Does the Mediterranean Diet Reduce Cardiovascular Risk

by Stephan Guyenet 

By now, most of you have probably heard about the recent study on the “Mediterranean diet” (1), a diet that was designed by diet-heart researchers and is based loosely on the traditional diet of Crete and certain other Mediterranean regions.  The popular press has been enthusiastically reporting this trial as long-awaited proof that the Mediterranean diet reduces the risk of cardiovascular events– by a full 30 percent over a 4.8-year period.  I wish I could share their enthusiasm for the study.

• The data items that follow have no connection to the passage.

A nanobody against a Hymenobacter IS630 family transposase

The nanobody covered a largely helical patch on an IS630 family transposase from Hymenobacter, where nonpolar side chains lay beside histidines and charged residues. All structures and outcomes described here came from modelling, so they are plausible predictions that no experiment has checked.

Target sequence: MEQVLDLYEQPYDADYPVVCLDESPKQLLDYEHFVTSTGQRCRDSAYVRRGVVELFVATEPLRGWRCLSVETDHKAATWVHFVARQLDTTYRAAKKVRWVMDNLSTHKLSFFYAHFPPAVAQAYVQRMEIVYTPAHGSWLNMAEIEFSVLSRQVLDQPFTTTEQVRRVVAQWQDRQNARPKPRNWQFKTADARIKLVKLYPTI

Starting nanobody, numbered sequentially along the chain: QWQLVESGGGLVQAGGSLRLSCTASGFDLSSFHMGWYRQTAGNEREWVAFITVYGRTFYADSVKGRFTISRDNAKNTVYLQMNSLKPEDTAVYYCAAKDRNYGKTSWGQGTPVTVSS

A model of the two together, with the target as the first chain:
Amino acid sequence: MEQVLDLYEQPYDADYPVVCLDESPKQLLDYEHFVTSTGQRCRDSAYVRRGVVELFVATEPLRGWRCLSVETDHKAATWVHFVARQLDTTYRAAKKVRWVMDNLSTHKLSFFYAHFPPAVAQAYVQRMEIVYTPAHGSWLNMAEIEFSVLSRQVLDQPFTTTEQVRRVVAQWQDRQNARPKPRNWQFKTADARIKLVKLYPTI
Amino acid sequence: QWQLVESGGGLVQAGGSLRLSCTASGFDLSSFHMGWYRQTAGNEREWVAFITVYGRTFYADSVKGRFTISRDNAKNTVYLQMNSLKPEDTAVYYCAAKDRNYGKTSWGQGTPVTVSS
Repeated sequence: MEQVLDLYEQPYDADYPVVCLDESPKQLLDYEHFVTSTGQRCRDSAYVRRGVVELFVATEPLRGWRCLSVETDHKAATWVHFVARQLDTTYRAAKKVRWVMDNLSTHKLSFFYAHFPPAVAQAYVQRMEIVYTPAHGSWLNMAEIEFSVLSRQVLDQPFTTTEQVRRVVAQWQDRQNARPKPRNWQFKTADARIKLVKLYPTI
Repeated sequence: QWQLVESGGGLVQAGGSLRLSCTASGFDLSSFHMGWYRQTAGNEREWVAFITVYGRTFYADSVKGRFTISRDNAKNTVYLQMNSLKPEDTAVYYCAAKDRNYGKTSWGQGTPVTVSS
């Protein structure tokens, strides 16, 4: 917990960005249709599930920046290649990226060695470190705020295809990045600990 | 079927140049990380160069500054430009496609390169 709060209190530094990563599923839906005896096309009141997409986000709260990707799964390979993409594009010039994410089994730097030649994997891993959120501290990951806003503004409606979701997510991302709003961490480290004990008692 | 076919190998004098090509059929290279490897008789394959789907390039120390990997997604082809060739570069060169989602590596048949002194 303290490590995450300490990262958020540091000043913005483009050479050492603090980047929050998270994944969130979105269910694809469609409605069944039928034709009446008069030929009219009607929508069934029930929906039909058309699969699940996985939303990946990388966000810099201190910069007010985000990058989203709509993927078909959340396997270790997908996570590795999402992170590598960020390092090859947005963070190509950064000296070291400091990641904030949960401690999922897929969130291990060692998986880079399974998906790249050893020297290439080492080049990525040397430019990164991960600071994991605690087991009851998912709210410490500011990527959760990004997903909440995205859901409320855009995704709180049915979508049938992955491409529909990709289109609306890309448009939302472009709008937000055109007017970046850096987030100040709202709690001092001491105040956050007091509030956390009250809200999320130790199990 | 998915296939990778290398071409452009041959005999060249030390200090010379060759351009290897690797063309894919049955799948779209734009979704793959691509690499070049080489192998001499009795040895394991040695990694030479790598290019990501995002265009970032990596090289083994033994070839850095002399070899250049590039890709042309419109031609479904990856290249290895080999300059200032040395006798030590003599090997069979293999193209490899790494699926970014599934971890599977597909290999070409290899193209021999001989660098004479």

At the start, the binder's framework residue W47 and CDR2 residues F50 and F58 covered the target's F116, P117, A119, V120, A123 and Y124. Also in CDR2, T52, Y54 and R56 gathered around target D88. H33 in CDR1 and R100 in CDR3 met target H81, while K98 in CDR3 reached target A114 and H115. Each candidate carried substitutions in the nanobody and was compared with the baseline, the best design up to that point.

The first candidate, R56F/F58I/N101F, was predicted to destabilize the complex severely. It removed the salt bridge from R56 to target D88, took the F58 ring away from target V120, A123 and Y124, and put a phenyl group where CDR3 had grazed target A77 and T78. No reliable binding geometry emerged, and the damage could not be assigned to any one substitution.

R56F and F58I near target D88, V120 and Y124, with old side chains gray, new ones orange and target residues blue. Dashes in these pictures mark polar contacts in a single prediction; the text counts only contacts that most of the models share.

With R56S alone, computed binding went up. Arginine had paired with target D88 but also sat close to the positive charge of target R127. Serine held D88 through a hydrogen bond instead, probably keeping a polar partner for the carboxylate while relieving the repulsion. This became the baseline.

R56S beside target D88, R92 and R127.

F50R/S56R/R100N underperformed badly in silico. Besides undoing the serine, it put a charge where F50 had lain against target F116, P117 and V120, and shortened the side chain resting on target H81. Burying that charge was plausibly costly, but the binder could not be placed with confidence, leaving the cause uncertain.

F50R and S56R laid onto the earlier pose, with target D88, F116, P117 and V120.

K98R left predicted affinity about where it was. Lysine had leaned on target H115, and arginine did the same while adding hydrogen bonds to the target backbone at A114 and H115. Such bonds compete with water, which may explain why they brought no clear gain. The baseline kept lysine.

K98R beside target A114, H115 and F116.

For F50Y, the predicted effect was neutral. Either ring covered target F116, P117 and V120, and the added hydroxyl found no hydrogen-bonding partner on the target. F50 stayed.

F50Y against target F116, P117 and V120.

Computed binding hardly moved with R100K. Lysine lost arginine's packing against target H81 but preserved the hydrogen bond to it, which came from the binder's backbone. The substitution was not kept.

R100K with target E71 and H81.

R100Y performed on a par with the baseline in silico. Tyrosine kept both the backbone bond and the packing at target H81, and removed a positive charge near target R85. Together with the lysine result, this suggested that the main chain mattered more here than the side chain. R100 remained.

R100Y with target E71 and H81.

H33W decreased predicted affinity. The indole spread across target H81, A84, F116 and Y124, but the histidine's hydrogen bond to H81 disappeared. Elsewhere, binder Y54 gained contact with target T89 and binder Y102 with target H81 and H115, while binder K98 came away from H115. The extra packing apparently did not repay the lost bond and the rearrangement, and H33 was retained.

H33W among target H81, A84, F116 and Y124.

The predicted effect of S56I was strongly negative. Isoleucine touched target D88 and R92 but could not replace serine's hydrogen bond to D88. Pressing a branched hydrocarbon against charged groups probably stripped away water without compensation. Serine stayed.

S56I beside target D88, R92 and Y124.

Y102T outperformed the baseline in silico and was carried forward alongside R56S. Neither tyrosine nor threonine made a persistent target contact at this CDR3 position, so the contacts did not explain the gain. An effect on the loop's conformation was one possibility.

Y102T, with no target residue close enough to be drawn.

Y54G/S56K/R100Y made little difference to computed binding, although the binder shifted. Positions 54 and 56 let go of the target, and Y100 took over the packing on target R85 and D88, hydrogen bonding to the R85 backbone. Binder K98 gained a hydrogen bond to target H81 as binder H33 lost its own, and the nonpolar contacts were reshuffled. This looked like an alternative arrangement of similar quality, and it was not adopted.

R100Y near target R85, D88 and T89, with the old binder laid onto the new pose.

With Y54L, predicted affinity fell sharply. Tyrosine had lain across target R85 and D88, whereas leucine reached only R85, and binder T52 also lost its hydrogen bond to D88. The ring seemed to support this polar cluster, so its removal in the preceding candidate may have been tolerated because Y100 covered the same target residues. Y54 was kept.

Let me start off by saying that I think the Mediterranean diet is a relatively healthy diet pattern, certainly a major improvement over the typical diet.  In this particular study, participants were encouraged to eat more olive oil, nuts, fish, fruit, vegetables, beans, white meat and wine; and eat fewer baked goods, spread fats, red meats and soda.  The Mediterranean diet group was split into two, with one half receiving extra-virgin olive oil and the other half receiving nuts.  Here is how they were instructed and followed up:

For participants in the two Mediterranean diet groups, dietitians ran individual and group dietary-training sessions at the baseline visit and quarterly thereafter. In each session, a 14-item dietary screener was used to assess adherence to the Mediterranean diet (Table S1 in the Supplementary Appendix) so that personalized advice could be provided to the study participants in these groups.

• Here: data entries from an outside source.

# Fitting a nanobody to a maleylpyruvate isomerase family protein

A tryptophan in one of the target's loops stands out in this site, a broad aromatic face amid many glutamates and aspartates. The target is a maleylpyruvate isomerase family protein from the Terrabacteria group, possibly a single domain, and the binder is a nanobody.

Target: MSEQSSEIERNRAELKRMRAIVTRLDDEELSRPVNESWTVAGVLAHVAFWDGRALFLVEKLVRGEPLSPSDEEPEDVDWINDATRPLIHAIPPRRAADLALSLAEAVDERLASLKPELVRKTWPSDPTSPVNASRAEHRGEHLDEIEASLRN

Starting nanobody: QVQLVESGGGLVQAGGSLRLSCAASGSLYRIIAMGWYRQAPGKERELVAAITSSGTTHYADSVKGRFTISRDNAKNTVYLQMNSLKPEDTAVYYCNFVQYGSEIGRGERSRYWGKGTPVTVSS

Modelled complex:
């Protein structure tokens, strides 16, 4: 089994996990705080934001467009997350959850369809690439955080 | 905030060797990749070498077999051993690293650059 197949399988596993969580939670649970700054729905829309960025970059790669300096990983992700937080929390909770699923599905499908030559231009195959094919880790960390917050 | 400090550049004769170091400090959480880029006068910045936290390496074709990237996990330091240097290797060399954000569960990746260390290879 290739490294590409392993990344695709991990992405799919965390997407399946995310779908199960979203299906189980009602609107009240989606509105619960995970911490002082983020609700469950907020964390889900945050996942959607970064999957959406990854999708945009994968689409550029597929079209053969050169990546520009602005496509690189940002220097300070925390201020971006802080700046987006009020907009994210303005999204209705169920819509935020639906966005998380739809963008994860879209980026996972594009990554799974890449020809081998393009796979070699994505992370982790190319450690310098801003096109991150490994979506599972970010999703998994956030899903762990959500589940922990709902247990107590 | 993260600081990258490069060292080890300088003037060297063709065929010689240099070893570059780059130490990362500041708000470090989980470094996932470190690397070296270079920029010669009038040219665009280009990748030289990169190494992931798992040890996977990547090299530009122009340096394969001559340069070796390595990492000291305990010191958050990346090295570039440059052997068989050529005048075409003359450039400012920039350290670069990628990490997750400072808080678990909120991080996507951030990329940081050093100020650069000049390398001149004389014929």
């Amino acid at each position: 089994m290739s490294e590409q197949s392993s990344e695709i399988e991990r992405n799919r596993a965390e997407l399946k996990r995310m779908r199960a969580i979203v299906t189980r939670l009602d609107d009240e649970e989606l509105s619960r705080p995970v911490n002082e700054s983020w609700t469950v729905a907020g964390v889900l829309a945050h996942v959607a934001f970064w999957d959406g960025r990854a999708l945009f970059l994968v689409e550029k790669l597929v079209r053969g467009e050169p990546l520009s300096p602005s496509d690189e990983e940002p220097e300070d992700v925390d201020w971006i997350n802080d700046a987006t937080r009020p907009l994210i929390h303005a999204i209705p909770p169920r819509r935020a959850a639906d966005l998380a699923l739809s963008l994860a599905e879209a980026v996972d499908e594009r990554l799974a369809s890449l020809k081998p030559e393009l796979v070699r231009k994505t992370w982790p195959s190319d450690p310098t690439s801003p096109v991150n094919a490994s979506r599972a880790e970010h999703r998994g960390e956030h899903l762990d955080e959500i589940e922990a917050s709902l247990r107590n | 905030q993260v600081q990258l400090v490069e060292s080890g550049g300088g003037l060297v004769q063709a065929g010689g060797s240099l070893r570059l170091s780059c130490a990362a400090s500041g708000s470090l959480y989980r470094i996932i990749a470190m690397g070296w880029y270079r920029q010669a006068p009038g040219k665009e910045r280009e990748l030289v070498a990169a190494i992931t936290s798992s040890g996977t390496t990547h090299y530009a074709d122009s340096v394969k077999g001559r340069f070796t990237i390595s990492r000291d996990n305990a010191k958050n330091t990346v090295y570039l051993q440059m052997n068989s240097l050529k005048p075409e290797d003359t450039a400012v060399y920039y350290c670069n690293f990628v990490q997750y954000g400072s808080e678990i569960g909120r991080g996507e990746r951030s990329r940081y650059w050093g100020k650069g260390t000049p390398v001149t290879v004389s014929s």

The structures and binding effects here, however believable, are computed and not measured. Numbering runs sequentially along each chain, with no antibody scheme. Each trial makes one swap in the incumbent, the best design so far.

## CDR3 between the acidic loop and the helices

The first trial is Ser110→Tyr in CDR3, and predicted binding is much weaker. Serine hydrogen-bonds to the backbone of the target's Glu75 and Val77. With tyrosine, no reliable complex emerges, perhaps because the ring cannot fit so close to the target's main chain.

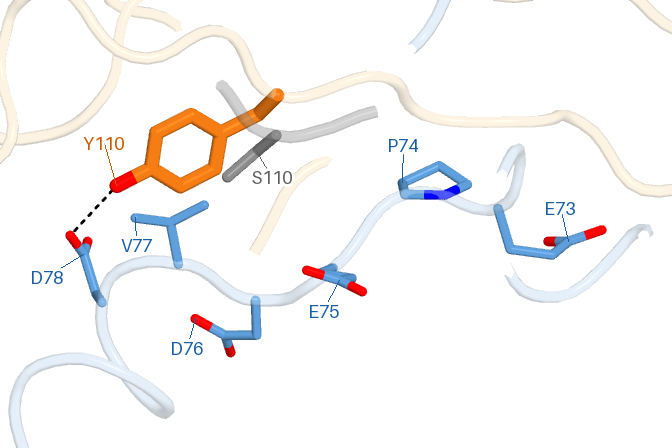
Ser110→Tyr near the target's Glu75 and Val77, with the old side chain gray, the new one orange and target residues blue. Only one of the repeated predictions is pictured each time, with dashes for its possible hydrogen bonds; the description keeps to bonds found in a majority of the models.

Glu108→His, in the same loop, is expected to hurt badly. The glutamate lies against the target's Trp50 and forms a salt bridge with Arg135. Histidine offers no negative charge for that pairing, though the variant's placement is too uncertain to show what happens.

The comparison group was a “low-fat diet” group.  Diet patterns scarcely changed in this group over time, with dietary fat only decreasing from 39 to 37% of calories over the course of the trial.  The reason becomes clear when you read the description of how they were instructed and followed up:

Participants in the control group also received dietary training at the baseline visit and completed the 14-item dietary screener used to assess baseline adherence to the Mediterranean diet. Thereafter, during the first 3 years of the trial, they received a leaflet explaining the lowfat diet (Table S2 in the Supplementary Appendix) on a yearly basis.

So basically, they got training at baseline and a pamphlet in the mail once a year, while the Mediterranean diet group got quarterly visits with a dietitian, diet screening, and “personalized advice”.  Anyone see a problem here?  The investigators did, halfway through the study:

However, the realization that the more infrequent visit schedule and less intense support for the control group might be limitations of the trial prompted us to amend the protocol in October 2006 [3 years after the beginning of the trial -SG]. Thereafter, participants assigned to the control diet received personalized advice and were invited to group sessions with the same frequency and intensity as those in the Mediterranean-diet groups, with the use of a separate 9-item dietary screener (Table S3 in the Supplementary Appendix).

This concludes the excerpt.